BE – O que é importante levar em conta na hora de criar soluções de mobilidade?
RC –
A gente tem um trabalho que considero técnico e heurístico, que é a percepção mais intuitiva de como resolver um problema. Estando na cidade, eu faço um primeiro diagnóstico a partir das minhas sensações. Depois, começamos uma análise secundária com as informações da prefeitura e com as que a gente capta. Fazemos o que chamamos de mapas afetivos, consultando as pessoas. Elas desenham em mapas por qual motivo gostam de uma rua e não de outra – e percebemos que, às vezes, uma rua que ninguém dá importância é a preferida de muita gente. Por quê? Com olhar técnico, tentamos entender o que a população intui: se é a arborização do local, se é a ausência de fiação, se é a calçada. Então, a nossa metodologia olha primeiro para as pessoas e a relação delas com a cidade. E cada cidade tem características, conotações regionais e sociais completamente diferentes.

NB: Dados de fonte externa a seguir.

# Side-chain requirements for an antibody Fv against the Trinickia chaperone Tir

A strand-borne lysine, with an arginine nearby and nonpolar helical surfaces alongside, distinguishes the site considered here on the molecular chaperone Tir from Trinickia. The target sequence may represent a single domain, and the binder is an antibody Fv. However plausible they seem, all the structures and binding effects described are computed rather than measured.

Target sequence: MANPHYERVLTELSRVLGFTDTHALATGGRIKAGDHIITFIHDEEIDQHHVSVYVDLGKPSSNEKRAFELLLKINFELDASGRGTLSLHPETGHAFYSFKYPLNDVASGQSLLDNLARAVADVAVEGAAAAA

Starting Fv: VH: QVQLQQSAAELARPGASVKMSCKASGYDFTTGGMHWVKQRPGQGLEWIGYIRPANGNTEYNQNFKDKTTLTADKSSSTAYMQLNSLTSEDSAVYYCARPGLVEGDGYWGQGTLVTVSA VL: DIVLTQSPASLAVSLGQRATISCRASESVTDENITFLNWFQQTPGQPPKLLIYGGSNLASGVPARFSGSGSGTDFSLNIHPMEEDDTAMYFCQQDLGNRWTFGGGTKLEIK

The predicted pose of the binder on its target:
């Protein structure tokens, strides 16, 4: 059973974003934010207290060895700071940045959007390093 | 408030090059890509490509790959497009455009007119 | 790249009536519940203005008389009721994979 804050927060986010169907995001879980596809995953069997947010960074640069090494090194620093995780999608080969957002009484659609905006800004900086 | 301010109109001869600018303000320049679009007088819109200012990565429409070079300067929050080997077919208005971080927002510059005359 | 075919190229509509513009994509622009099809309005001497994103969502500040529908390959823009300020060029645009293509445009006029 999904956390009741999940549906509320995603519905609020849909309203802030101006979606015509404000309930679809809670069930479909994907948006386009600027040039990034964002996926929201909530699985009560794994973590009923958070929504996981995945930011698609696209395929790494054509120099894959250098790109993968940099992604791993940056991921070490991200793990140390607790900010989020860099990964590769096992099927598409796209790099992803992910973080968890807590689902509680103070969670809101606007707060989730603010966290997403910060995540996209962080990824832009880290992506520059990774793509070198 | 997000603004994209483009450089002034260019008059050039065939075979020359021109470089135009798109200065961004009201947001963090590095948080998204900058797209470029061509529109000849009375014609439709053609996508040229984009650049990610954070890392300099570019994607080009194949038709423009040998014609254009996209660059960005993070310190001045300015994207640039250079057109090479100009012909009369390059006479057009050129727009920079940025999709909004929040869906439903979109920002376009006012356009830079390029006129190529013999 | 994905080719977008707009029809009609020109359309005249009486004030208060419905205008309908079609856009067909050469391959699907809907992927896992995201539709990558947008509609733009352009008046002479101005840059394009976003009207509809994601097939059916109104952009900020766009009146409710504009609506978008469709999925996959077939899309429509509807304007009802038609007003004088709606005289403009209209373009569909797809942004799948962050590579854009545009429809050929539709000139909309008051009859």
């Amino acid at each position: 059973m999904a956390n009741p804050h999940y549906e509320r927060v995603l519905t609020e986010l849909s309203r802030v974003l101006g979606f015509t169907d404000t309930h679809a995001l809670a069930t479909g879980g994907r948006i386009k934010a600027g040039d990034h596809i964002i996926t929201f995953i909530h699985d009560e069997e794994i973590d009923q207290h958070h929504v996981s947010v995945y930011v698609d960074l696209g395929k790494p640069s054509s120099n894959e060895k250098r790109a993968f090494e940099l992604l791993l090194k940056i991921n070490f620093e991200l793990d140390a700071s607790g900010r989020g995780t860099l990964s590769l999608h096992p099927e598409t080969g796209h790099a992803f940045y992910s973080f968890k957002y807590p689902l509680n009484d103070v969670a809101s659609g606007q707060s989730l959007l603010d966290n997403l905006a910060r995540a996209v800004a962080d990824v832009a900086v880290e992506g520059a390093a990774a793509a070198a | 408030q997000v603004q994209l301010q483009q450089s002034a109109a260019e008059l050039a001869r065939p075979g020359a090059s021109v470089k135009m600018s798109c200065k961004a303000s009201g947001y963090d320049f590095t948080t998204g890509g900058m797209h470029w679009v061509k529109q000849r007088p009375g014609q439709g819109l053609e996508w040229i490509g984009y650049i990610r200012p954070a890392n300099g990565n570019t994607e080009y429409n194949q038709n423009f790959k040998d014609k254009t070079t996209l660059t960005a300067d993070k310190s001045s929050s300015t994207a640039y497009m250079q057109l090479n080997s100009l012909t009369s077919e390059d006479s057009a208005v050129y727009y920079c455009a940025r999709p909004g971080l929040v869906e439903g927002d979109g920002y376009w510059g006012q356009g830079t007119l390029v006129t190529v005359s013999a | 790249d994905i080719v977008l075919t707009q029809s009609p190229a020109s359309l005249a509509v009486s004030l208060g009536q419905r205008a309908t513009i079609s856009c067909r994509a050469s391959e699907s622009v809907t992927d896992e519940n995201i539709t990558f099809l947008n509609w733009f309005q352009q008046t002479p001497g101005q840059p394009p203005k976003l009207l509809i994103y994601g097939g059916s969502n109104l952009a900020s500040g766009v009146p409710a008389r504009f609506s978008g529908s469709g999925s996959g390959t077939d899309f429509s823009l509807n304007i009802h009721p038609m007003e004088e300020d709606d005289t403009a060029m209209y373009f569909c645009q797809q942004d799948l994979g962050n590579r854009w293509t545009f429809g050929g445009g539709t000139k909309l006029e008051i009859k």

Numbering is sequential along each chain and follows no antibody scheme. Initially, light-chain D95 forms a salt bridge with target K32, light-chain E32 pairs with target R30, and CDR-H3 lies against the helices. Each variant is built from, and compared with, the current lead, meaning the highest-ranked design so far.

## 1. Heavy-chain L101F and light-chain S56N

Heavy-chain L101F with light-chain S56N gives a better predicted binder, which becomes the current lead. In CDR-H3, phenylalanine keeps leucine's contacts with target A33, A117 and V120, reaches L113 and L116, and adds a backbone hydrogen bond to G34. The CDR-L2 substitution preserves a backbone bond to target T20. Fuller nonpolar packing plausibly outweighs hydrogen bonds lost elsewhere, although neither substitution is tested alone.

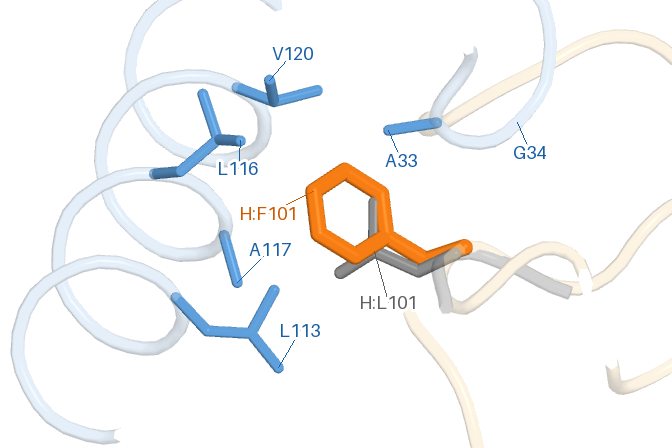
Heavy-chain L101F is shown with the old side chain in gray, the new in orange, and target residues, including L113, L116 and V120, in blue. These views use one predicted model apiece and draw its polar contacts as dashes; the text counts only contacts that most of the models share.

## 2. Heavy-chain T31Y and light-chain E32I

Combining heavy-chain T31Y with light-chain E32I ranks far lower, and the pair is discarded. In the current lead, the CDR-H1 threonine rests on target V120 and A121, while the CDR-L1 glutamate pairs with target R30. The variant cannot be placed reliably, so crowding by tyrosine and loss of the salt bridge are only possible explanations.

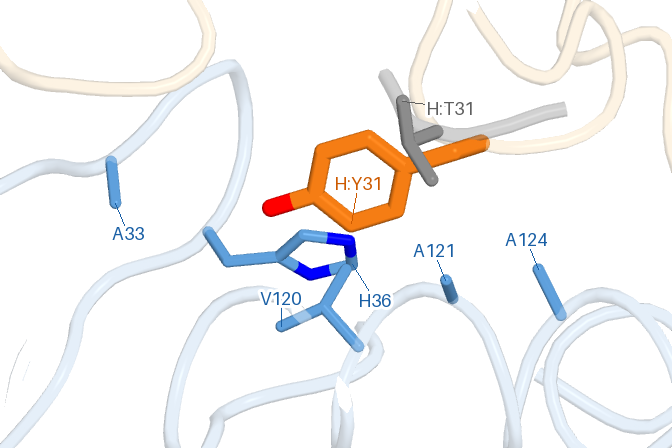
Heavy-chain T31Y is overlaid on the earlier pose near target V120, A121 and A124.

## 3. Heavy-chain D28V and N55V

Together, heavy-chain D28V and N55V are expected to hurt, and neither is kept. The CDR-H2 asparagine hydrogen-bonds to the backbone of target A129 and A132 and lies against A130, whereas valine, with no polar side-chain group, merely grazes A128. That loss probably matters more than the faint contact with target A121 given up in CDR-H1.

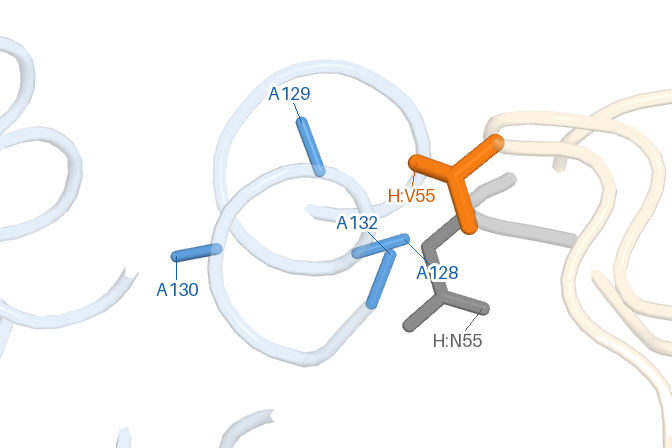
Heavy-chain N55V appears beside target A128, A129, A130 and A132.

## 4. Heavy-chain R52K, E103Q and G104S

BE – Vale a pena buscar inspiração em outros países?
RC –
O mundo está ficando cada vez mais igual e eu acho que deveria se tornar diferente. O que é confortável para mim não é para um europeu. Por exemplo, por que a ciclovia é vermelha nos países do Norte da Europa? Porque aquela pintura emborrachada, na neve, aumenta a frenagem da bicicleta e favorece a refração do gelo. Ou seja, através do gelo é possível ver o vermelho. Aqui, o pigmento dessa cor tampa os poros do asfalto e prejudica a frenagem. Deveria ser de outra cor. A gente copia errado. É preciso entender o que levou o tomador de decisão europeu a fazer aquela opção e entender se cabe para a nossa realidade, em vez de simplesmente seguir o modelo. Devemos usar a nossa criatividade em nosso benefício. Quando oferecemos uma solução, muitas vezes o poder público nos questiona: “mas isso existe na Europa?”. Não, não existe em lugar nenhum e é por isso que vai dar certo por aqui. A gente mostra que vai causar impacto positivo, salvar vidas, trazer um benefício para a cidade, mas enquanto aquilo não foi implantado em outros lugares, é muito difícil emplacar por aqui. As bicicletas corporativas que a gente desenvolveu para Rio Branco só ganharam mais notoriedade quando foram criadas na China.

BE – Você acha que essa é a principal barreira para as iniciativas?
RC –
Uma das principais barreiras é lidar com a falta de mérito para a inventividade brasileira. Não adianta procurarmos em outro continente, porque não vamos achar. Acredito que muito da solução está na gente, aqui no Brasil.